== THE PROBLEM ==
Count, in the entries below, the lines in which "carrier" occurs. Give the number, nothing more.

[Saved data entries]
======
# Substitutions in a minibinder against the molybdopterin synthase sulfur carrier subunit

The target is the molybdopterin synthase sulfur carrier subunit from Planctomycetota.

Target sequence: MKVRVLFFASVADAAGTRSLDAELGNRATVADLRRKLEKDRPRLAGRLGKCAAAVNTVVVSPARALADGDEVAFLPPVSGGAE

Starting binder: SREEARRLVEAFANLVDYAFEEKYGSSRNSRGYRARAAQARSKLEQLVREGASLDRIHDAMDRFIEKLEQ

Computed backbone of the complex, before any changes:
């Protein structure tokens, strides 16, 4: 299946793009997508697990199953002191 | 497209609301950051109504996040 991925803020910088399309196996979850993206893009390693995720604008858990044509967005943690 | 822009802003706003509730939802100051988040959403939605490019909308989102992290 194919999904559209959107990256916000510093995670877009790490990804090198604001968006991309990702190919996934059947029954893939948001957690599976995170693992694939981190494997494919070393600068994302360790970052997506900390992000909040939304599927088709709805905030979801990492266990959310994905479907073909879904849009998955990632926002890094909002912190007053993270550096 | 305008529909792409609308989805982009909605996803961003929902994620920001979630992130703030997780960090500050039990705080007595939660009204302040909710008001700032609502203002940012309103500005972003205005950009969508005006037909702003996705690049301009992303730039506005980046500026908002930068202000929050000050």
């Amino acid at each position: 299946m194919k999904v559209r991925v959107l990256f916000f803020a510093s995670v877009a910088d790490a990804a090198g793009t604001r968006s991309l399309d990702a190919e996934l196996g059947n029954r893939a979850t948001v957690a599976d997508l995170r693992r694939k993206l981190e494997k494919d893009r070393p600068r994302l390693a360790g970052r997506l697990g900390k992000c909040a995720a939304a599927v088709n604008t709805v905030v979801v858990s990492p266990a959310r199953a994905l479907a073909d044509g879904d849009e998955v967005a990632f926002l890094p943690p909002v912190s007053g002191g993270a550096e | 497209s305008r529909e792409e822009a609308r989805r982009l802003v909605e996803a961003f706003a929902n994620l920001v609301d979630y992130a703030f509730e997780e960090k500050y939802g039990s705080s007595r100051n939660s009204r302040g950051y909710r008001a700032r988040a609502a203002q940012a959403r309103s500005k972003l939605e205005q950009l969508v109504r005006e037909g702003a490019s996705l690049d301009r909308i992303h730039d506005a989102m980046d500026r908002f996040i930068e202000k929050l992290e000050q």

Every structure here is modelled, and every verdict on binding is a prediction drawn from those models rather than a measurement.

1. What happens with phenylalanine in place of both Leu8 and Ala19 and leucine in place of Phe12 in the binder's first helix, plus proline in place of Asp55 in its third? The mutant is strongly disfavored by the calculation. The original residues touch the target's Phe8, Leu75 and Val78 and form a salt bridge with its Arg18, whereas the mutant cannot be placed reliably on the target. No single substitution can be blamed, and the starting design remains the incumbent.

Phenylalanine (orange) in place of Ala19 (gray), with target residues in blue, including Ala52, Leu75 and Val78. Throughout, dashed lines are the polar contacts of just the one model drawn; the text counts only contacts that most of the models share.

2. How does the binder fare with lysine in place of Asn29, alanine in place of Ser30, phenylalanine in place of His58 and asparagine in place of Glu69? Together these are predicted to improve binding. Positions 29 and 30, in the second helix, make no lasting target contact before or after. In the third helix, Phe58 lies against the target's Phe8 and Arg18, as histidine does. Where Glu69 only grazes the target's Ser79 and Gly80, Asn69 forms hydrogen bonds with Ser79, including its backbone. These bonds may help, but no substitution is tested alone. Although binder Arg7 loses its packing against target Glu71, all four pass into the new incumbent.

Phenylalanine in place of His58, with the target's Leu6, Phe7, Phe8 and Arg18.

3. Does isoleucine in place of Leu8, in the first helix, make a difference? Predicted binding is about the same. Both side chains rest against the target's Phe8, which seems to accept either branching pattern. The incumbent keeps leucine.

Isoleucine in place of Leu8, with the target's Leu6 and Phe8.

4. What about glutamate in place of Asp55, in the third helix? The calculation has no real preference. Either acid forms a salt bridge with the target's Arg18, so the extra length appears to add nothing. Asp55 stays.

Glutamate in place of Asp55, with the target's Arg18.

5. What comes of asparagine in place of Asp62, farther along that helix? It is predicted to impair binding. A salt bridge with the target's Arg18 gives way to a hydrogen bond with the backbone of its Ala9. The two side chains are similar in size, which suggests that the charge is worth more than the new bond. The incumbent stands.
======
== FINISHED TASK ==
2